## [YOUR OBJECTIVE]
Quote exactly and only this range of lines in the data below: the line that holds "Ala45Ser among target" to the line that holds "## Phe15Met and Ala80Arg", both included.

Records from a dataset

************

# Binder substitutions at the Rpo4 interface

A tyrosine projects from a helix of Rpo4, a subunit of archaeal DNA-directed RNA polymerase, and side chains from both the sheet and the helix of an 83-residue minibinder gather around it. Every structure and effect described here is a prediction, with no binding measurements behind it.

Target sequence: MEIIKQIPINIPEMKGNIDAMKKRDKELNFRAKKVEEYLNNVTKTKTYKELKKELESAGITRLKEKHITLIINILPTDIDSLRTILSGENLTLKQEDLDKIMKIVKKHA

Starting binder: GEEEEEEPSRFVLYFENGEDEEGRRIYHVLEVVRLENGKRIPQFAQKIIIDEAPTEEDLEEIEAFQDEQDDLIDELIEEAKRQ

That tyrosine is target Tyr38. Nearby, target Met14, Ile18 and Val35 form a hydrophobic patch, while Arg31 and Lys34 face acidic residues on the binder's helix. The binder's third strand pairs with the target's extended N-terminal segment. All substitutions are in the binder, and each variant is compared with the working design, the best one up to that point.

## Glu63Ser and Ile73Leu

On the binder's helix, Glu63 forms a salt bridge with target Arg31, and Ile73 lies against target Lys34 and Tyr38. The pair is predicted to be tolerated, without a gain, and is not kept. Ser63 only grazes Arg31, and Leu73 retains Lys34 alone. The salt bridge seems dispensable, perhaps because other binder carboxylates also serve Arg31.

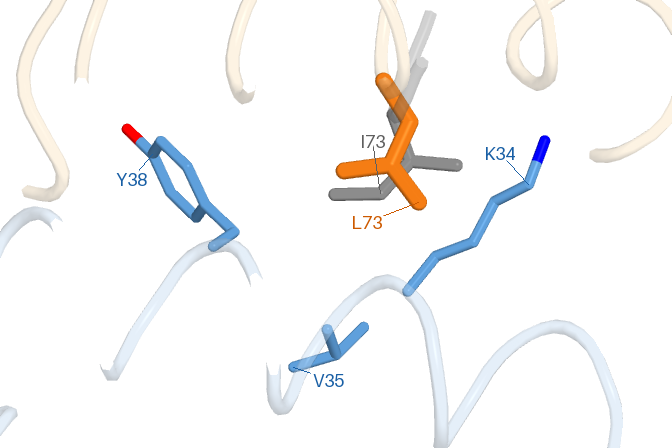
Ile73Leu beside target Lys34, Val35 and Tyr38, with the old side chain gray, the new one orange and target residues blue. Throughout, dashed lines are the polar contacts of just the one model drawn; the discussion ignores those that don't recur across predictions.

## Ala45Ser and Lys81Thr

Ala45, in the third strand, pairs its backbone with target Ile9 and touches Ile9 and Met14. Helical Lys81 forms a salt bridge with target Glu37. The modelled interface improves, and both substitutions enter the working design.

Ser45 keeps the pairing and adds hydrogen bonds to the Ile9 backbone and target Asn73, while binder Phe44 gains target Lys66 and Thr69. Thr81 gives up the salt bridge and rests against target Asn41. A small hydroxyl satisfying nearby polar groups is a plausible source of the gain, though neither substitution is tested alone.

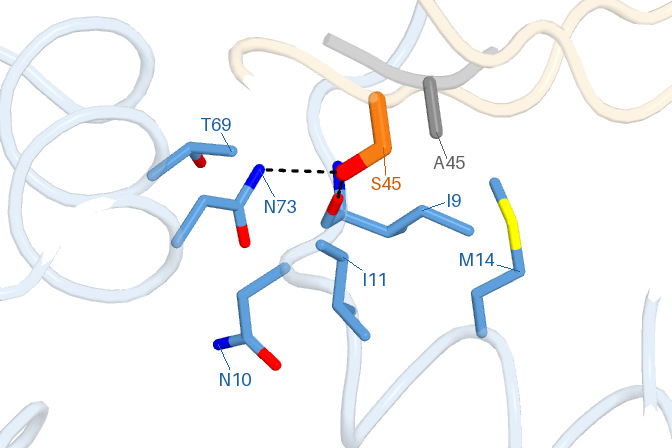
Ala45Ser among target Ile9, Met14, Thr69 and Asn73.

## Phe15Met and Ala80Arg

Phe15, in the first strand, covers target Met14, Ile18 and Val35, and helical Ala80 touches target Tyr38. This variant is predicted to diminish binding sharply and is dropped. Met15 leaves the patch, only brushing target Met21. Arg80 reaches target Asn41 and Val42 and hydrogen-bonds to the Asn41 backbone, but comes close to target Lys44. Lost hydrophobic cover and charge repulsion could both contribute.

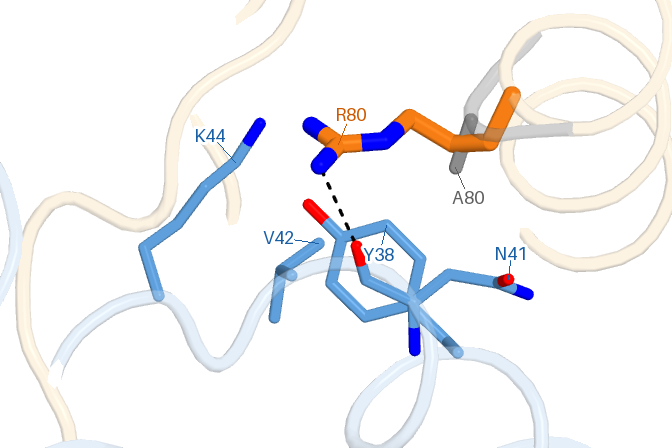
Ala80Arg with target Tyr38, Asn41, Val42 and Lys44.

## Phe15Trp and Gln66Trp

************

## [ANSWER TO THE PROBLEM]
Ala45Ser among target Ile9, Met14, Thr69 and Asn73.

## Phe15Met and Ala80Arg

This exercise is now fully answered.